━━━━━ Records to use ━━━━━

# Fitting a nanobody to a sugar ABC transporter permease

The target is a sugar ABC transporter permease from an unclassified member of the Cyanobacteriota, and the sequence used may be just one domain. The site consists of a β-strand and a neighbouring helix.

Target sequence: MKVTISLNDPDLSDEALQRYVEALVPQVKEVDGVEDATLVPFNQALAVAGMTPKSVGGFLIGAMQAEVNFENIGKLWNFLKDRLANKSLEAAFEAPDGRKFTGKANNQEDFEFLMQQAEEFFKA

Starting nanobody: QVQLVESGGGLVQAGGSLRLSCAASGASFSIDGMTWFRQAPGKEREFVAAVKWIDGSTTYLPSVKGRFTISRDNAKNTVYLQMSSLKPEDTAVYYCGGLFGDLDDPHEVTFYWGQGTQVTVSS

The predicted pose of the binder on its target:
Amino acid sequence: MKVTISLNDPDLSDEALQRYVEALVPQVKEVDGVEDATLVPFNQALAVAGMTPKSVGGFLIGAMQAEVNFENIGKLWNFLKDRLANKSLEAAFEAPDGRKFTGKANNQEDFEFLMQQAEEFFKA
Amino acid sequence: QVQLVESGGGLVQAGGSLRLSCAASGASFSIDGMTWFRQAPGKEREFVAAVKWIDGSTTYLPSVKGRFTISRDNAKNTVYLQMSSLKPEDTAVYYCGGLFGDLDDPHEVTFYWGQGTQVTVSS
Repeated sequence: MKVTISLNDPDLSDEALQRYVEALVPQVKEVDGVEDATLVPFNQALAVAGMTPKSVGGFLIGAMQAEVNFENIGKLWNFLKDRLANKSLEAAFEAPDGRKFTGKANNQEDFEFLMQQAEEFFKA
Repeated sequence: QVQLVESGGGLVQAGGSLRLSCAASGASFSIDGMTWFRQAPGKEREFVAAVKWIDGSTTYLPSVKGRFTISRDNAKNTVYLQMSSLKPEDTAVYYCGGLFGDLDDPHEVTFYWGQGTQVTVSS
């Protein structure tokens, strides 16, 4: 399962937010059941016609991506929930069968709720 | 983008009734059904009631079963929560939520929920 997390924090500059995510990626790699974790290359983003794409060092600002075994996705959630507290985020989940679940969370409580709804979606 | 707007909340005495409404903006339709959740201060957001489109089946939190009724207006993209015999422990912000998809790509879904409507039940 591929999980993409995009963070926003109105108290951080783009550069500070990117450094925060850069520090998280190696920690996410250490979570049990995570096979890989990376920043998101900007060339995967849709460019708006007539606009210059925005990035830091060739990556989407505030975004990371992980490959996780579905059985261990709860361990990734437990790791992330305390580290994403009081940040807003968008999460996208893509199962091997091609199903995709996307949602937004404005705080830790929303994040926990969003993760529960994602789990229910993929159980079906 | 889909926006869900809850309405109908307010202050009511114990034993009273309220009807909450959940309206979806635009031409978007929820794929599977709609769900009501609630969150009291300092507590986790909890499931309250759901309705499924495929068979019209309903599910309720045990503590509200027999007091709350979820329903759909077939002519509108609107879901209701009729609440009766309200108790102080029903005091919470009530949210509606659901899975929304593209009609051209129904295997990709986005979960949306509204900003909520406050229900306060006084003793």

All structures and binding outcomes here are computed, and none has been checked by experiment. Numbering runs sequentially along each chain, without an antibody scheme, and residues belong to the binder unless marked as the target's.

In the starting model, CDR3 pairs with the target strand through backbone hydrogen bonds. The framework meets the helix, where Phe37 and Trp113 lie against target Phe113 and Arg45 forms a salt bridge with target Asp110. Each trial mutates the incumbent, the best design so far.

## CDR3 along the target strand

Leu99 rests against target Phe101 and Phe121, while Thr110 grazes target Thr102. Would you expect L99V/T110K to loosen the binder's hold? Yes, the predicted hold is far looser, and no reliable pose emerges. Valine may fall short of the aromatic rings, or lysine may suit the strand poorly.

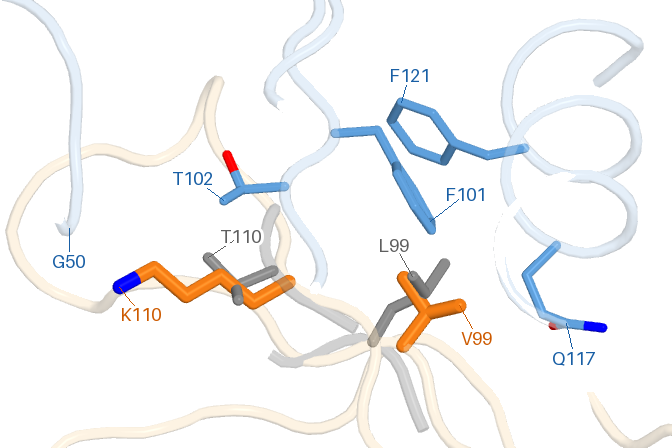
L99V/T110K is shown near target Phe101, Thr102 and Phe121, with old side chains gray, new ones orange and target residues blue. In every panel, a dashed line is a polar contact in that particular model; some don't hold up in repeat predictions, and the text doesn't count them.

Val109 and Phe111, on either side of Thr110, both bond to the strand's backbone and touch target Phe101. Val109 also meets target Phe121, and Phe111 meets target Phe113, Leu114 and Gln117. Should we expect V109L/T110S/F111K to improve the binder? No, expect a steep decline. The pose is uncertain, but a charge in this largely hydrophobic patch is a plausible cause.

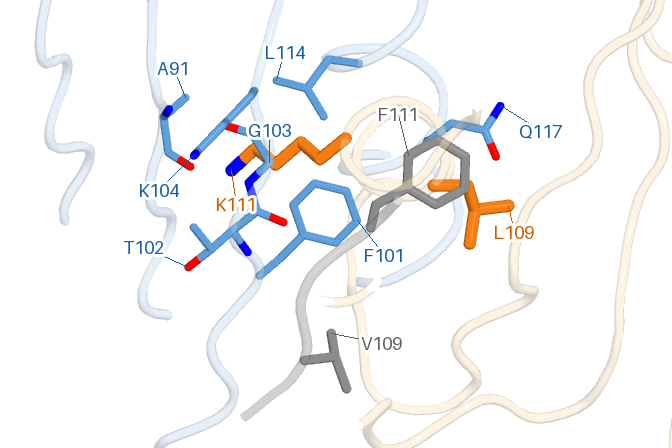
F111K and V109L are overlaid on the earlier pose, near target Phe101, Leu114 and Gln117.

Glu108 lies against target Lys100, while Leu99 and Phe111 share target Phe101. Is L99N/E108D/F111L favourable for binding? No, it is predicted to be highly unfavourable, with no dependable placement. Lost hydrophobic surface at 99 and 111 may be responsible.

━━━━━

## Problem
Restate every line of the data above word for word, with the images removed.

## Result of the task
# Fitting a nanobody to a sugar ABC transporter permease

The target is a sugar ABC transporter permease from an unclassified member of the Cyanobacteriota, and the sequence used may be just one domain. The site consists of a β-strand and a neighbouring helix.

Target sequence: MKVTISLNDPDLSDEALQRYVEALVPQVKEVDGVEDATLVPFNQALAVAGMTPKSVGGFLIGAMQAEVNFENIGKLWNFLKDRLANKSLEAAFEAPDGRKFTGKANNQEDFEFLMQQAEEFFKA

Starting nanobody: QVQLVESGGGLVQAGGSLRLSCAASGASFSIDGMTWFRQAPGKEREFVAAVKWIDGSTTYLPSVKGRFTISRDNAKNTVYLQMSSLKPEDTAVYYCGGLFGDLDDPHEVTFYWGQGTQVTVSS

The predicted pose of the binder on its target:
Amino acid sequence: MKVTISLNDPDLSDEALQRYVEALVPQVKEVDGVEDATLVPFNQALAVAGMTPKSVGGFLIGAMQAEVNFENIGKLWNFLKDRLANKSLEAAFEAPDGRKFTGKANNQEDFEFLMQQAEEFFKA
Amino acid sequence: QVQLVESGGGLVQAGGSLRLSCAASGASFSIDGMTWFRQAPGKEREFVAAVKWIDGSTTYLPSVKGRFTISRDNAKNTVYLQMSSLKPEDTAVYYCGGLFGDLDDPHEVTFYWGQGTQVTVSS
Repeated sequence: MKVTISLNDPDLSDEALQRYVEALVPQVKEVDGVEDATLVPFNQALAVAGMTPKSVGGFLIGAMQAEVNFENIGKLWNFLKDRLANKSLEAAFEAPDGRKFTGKANNQEDFEFLMQQAEEFFKA
Repeated sequence: QVQLVESGGGLVQAGGSLRLSCAASGASFSIDGMTWFRQAPGKEREFVAAVKWIDGSTTYLPSVKGRFTISRDNAKNTVYLQMSSLKPEDTAVYYCGGLFGDLDDPHEVTFYWGQGTQVTVSS
């Protein structure tokens, strides 16, 4: 399962937010059941016609991506929930069968709720 | 983008009734059904009631079963929560939520929920 997390924090500059995510990626790699974790290359983003794409060092600002075994996705959630507290985020989940679940969370409580709804979606 | 707007909340005495409404903006339709959740201060957001489109089946939190009724207006993209015999422990912000998809790509879904409507039940 591929999980993409995009963070926003109105108290951080783009550069500070990117450094925060850069520090998280190696920690996410250490979570049990995570096979890989990376920043998101900007060339995967849709460019708006007539606009210059925005990035830091060739990556989407505030975004990371992980490959996780579905059985261990709860361990990734437990790791992330305390580290994403009081940040807003968008999460996208893509199962091997091609199903995709996307949602937004404005705080830790929303994040926990969003993760529960994602789990229910993929159980079906 | 889909926006869900809850309405109908307010202050009511114990034993009273309220009807909450959940309206979806635009031409978007929820794929599977709609769900009501609630969150009291300092507590986790909890499931309250759901309705499924495929068979019209309903599910309720045990503590509200027999007091709350979820329903759909077939002519509108609107879901209701009729609440009766309200108790102080029903005091919470009530949210509606659901899975929304593209009609051209129904295997990709986005979960949306509204900003909520406050229900306060006084003793």

All structures and binding outcomes here are computed, and none has been checked by experiment. Numbering runs sequentially along each chain, without an antibody scheme, and residues belong to the binder unless marked as the target's.

In the starting model, CDR3 pairs with the target strand through backbone hydrogen bonds. The framework meets the helix, where Phe37 and Trp113 lie against target Phe113 and Arg45 forms a salt bridge with target Asp110. Each trial mutates the incumbent, the best design so far.

## CDR3 along the target strand

Leu99 rests against target Phe101 and Phe121, while Thr110 grazes target Thr102. Would you expect L99V/T110K to loosen the binder's hold? Yes, the predicted hold is far looser, and no reliable pose emerges. Valine may fall short of the aromatic rings, or lysine may suit the strand poorly.

L99V/T110K is shown near target Phe101, Thr102 and Phe121, with old side chains gray, new ones orange and target residues blue. In every panel, a dashed line is a polar contact in that particular model; some don't hold up in repeat predictions, and the text doesn't count them.

Val109 and Phe111, on either side of Thr110, both bond to the strand's backbone and touch target Phe101. Val109 also meets target Phe121, and Phe111 meets target Phe113, Leu114 and Gln117. Should we expect V109L/T110S/F111K to improve the binder? No, expect a steep decline. The pose is uncertain, but a charge in this largely hydrophobic patch is a plausible cause.

F111K and V109L are overlaid on the earlier pose, near target Phe101, Leu114 and Gln117.

Glu108 lies against target Lys100, while Leu99 and Phe111 share target Phe101. Is L99N/E108D/F111L favourable for binding? No, it is predicted to be highly unfavourable, with no dependable placement. Lost hydrophobic surface at 99 and 111 may be responsible.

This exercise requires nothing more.